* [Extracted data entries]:
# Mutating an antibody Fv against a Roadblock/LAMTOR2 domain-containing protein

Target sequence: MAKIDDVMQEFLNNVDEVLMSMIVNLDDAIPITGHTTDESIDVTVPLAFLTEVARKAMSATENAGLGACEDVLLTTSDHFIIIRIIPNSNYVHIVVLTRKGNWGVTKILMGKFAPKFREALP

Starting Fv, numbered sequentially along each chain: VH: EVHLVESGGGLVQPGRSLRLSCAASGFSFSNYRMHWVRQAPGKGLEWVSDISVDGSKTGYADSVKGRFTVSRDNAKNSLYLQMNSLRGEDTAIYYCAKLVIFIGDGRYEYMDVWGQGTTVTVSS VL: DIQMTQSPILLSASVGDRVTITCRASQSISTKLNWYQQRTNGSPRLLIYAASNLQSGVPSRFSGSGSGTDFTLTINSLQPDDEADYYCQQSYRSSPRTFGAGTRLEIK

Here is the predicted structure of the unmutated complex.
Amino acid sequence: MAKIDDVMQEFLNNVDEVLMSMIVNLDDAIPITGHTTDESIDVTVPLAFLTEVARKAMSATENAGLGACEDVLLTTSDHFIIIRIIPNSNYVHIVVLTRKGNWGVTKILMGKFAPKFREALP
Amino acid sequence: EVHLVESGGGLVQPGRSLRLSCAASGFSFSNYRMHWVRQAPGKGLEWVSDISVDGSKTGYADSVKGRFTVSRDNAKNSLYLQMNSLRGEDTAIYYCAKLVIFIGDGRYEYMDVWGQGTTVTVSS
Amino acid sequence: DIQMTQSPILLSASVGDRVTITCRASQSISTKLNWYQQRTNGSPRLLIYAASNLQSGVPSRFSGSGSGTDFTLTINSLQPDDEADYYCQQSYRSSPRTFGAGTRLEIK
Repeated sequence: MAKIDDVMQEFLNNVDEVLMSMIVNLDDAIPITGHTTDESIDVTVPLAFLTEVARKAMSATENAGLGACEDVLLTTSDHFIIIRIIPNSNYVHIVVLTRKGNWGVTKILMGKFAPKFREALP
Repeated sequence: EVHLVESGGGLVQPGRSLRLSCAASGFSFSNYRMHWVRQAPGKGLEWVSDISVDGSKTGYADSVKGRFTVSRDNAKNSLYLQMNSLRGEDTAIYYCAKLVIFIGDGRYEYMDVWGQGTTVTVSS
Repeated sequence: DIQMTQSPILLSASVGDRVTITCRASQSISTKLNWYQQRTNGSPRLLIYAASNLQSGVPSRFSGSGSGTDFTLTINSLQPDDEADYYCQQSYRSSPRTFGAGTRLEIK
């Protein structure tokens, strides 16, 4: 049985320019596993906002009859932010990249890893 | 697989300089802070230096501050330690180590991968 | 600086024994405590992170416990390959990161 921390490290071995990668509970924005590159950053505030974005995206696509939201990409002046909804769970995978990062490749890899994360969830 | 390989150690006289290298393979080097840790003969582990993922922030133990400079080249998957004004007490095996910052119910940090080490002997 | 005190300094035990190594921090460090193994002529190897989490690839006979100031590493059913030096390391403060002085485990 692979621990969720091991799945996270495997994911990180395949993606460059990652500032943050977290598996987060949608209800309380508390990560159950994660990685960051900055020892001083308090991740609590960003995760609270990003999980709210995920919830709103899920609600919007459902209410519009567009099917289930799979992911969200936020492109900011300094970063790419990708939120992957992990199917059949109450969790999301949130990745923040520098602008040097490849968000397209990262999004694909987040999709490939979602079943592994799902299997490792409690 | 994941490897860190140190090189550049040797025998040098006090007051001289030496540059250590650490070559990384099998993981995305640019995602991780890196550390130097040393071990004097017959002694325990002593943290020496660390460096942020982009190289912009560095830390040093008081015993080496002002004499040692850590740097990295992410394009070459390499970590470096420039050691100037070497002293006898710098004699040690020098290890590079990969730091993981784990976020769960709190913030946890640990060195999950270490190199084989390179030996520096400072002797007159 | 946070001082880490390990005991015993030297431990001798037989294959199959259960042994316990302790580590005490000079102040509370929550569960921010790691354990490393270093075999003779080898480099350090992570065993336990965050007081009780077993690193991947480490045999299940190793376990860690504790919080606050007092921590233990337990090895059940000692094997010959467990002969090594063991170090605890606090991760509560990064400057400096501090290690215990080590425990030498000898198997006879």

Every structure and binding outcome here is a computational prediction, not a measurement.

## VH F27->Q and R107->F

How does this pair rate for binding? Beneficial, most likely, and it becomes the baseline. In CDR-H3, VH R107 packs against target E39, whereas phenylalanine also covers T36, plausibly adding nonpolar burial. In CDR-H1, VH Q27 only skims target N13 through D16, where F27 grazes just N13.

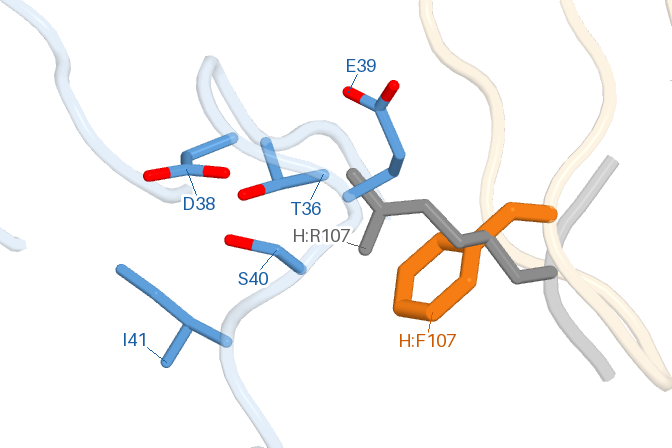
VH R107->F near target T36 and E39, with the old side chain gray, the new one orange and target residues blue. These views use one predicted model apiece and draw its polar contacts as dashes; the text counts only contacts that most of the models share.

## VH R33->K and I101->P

* [To do]:
Reproduce exactly, with every picture left out, the lines from the one that contains "Every structure and" to the final line of the records above.

* [Answer to the exercise]:
Every structure and binding outcome here is a computational prediction, not a measurement.

## VH F27->Q and R107->F

How does this pair rate for binding? Beneficial, most likely, and it becomes the baseline. In CDR-H3, VH R107 packs against target E39, whereas phenylalanine also covers T36, plausibly adding nonpolar burial. In CDR-H1, VH Q27 only skims target N13 through D16, where F27 grazes just N13.

VH R107->F near target T36 and E39, with the old side chain gray, the new one orange and target residues blue. These views use one predicted model apiece and draw its polar contacts as dashes; the text counts only contacts that most of the models share.

## VH R33->K and I101->P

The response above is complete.